Magura Cave, Municipality Belogradchik

Magura is located in northwestern Bulgaria on about 180 km from Sofia. It is on 17 km from the town of Belogradchik, on 1.5 km from the village Rabisha, and on 35 km southwest of Vidin. Cut into the limestone Rabisha hill (461 meters above sea level). It is one of the biggest caves in Bulgaria - total length of the existing galleries is about 2500 meters. It consists of a main gallery, pointing southeast - northwest and three side branches. The galleries are enormous in size - length over 200 meters, a width of more than 50 meters and a height of over 20 m.

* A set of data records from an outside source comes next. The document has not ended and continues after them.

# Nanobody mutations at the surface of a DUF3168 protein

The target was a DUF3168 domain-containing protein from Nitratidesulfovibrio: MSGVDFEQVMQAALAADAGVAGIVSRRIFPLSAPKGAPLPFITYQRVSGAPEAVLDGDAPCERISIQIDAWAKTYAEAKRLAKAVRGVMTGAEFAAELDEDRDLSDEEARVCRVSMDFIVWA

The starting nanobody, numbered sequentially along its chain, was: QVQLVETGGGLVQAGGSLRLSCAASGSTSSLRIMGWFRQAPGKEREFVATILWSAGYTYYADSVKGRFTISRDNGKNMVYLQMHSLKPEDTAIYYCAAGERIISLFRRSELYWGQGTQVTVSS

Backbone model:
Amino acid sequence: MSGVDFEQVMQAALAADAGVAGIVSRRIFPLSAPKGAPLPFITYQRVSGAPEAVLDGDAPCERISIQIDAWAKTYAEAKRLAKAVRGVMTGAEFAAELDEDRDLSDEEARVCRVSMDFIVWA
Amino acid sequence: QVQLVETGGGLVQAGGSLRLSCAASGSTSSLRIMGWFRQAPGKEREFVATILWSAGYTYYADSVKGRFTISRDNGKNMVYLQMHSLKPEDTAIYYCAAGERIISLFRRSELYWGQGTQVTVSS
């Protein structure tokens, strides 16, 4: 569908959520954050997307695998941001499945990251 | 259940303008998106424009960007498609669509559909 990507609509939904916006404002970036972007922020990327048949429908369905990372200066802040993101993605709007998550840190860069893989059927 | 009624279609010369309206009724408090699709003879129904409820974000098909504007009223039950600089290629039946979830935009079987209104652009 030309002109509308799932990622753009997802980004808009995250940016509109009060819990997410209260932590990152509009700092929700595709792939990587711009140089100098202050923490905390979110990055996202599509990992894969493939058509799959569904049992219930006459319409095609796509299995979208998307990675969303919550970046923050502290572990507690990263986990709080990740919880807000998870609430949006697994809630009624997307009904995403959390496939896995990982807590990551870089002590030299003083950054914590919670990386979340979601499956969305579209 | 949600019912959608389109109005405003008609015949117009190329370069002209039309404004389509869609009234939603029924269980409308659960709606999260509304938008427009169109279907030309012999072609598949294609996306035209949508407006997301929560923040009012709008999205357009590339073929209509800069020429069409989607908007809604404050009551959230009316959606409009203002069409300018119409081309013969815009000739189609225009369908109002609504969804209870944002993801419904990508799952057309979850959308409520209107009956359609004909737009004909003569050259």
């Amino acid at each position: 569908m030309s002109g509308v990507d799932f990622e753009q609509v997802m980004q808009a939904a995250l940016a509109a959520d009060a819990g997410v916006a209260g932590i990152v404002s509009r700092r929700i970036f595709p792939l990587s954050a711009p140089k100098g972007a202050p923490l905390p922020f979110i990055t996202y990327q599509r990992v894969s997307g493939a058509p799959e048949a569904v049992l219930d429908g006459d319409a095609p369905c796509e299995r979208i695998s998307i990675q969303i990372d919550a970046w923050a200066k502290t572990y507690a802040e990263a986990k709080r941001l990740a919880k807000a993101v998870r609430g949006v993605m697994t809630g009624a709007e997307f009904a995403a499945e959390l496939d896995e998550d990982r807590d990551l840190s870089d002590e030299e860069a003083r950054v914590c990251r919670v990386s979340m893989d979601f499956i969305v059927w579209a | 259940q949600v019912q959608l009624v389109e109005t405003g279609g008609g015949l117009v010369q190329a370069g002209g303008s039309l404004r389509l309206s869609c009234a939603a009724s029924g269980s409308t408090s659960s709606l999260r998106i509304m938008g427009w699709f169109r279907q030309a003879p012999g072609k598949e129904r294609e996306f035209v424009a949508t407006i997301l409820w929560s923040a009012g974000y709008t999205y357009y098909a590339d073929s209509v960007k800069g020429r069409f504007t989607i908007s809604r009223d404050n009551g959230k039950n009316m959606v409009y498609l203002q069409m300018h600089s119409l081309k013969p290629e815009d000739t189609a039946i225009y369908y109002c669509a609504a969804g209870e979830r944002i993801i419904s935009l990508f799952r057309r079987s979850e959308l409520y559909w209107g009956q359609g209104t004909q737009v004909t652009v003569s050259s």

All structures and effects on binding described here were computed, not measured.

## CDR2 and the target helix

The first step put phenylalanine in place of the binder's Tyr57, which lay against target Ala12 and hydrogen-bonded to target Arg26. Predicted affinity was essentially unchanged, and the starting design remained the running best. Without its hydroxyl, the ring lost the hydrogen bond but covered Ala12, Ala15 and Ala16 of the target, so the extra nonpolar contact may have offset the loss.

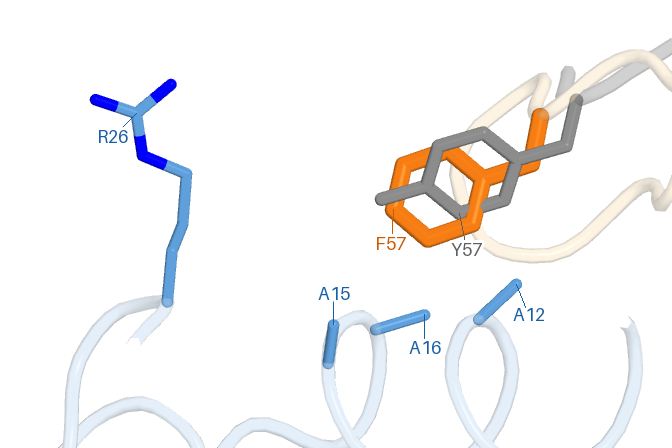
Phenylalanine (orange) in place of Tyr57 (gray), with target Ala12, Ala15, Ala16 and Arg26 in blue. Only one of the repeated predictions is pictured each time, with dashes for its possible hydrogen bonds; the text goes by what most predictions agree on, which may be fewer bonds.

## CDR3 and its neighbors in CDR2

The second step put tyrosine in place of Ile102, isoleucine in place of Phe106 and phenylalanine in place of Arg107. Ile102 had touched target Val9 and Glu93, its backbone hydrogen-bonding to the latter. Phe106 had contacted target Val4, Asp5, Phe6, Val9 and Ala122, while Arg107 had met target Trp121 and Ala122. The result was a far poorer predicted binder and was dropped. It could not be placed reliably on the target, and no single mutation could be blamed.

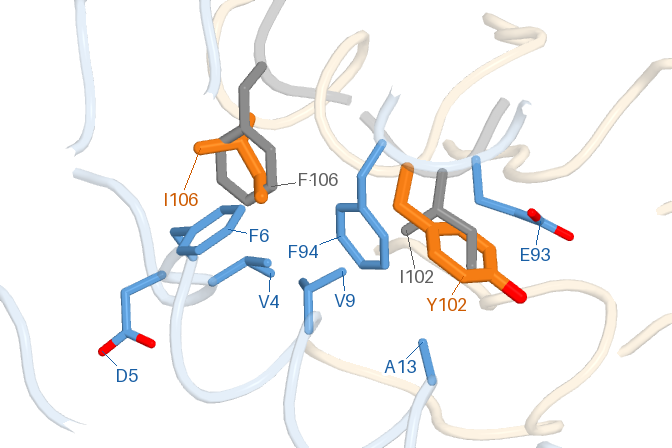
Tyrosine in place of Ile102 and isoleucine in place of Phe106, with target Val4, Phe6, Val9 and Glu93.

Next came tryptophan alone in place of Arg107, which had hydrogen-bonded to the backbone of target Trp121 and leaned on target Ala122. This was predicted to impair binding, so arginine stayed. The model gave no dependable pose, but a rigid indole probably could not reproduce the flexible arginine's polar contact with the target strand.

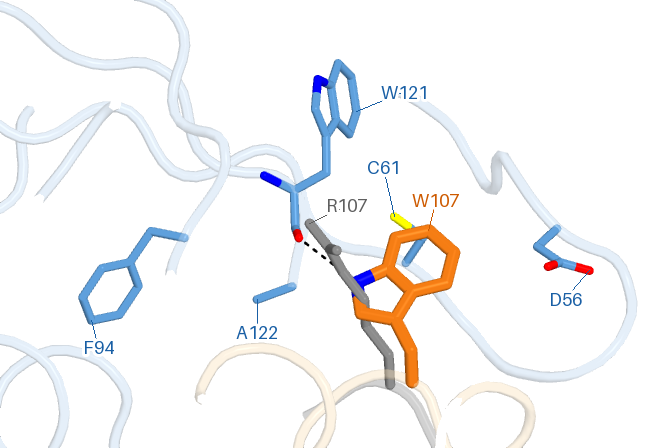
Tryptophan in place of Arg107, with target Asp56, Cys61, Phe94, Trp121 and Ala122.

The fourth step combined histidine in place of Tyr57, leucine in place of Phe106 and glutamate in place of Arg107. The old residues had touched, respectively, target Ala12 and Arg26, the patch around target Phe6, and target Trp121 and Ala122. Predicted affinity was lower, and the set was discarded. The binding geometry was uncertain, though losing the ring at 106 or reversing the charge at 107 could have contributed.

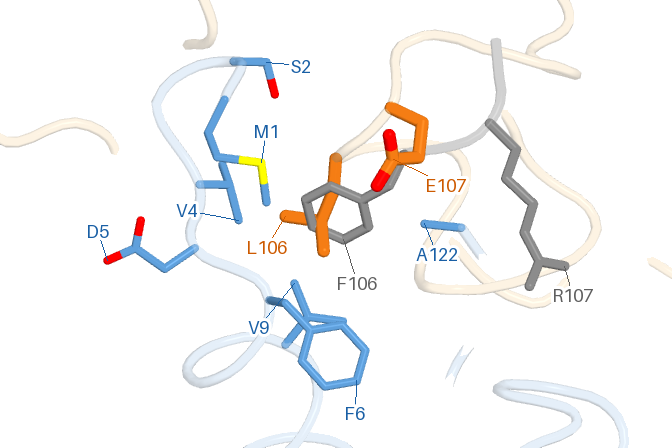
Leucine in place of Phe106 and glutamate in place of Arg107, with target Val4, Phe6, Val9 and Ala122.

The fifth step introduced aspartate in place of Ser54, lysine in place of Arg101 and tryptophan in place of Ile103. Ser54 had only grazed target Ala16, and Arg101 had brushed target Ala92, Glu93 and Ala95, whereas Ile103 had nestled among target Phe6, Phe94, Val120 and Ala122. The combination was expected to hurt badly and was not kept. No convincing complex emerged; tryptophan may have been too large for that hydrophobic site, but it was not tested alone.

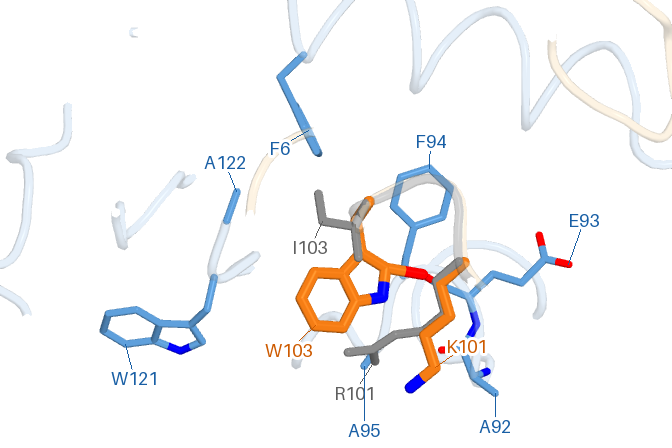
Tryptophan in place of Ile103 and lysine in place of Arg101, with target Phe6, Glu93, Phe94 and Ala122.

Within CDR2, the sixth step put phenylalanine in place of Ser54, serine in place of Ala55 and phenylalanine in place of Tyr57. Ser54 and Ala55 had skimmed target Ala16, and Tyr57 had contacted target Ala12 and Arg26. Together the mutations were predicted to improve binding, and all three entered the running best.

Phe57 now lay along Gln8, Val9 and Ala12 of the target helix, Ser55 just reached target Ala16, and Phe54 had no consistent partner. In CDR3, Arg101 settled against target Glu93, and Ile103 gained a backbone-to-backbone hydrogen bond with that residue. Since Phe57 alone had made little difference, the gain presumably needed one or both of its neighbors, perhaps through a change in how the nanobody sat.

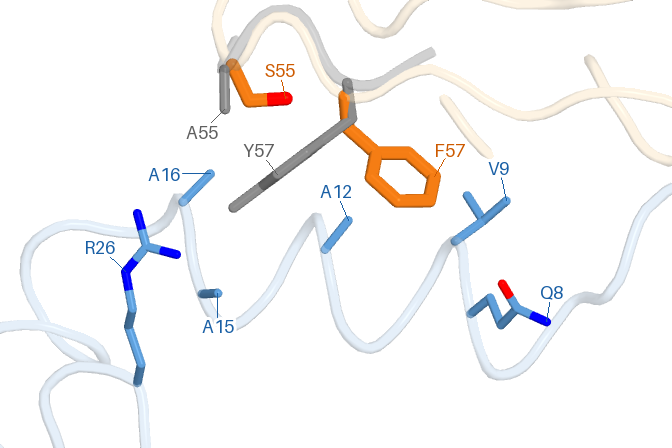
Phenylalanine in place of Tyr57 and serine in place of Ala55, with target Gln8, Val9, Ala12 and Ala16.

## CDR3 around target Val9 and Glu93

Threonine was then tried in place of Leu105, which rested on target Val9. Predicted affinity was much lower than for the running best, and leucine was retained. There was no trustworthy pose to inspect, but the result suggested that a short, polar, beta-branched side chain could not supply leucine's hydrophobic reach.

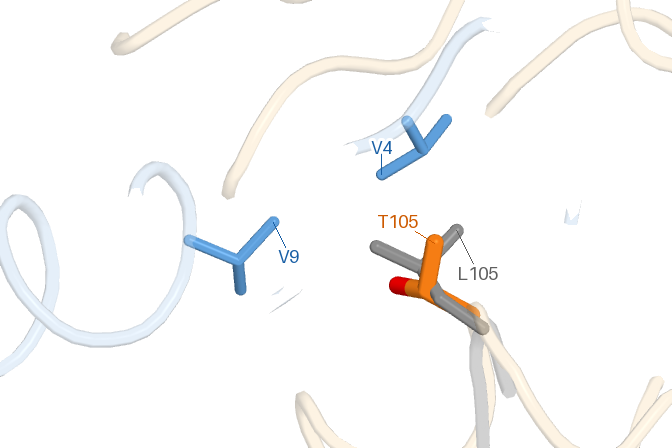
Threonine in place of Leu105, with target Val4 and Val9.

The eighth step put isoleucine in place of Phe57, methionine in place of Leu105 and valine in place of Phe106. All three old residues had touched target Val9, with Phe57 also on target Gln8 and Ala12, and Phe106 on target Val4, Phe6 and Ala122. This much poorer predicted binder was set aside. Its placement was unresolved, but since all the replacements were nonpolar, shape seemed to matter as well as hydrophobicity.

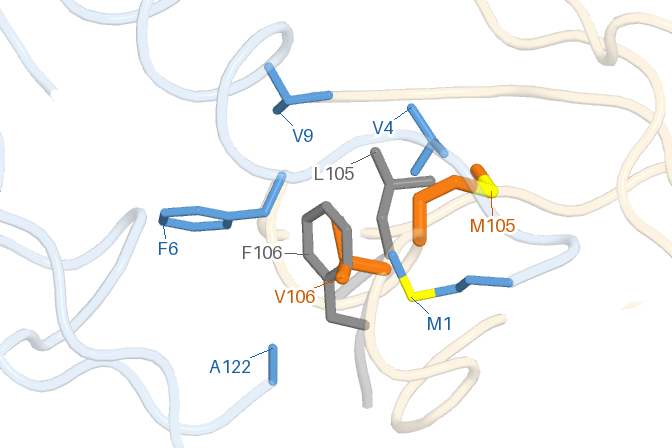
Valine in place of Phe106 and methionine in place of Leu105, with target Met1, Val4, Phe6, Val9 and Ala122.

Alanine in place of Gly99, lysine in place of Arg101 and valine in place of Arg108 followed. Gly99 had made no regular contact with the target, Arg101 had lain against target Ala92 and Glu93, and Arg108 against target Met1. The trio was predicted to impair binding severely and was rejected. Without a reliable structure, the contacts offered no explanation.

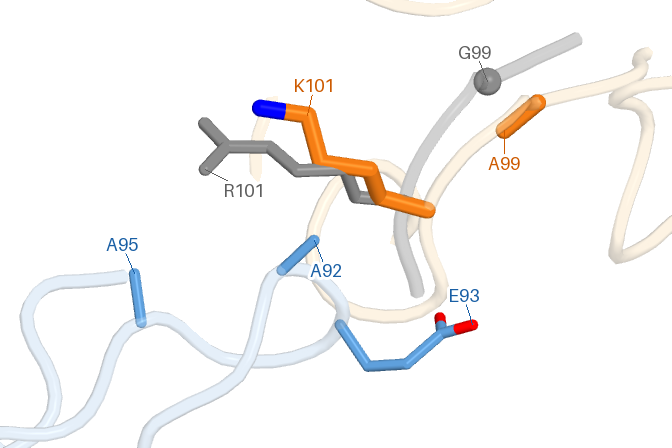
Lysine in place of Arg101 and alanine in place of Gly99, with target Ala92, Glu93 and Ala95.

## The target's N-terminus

The cave is developed for visitors and it is declared a tourist attraction in 1960 with an area of 83 hectares and location Ribasha village, municipality of Belogradchik, Vidin region. Cave is electrified. Its underground labyrinths have a length of about 2.5 km with spectacular halls, stalactites and stalagmites and rare cave formations. In addition to its beauty and impressive size, it impress with "Big Stalactone" - height over 20 meters and diameter in the base of 4 meters, and " Fallen Pine" is the largest stalagmite in the studied Bulgarian caves with length over 11 m and diameter at the base of 6 m.

Pearls of the cave are the unique rock paintings filled with bat guano (droppings). They are multi-layered and from different eras - Epipaleolith, Eneolith, the beginning of the Bronze Age. The drawings in the cave "Magura" represent dancing women, dancing and hunting men, disguised men, large variety of animals, "staggered" boards, suns, stars, tools, and plants. Solar calendar from the Late Eneolithic and supplements in Early Bronze Age is with quite accurate records. Through these pictures was preserved the information about regional calendar with events and feasts along with their symbols and specific characters.

The images have analogies with famous cultural centers in Italy, the Iberian Peninsula and Asia. Undoubtedly they belong to the Mediterranean environment of prehistoric art. Some of the images are very complex compositions and hint at the diversity of ideas in a rich forms and ideologies, mythologies and intelligence world. The drawings in the "Magura" determine the nature and of a temple for a long period of time - from the Neolithic to the Iron Age.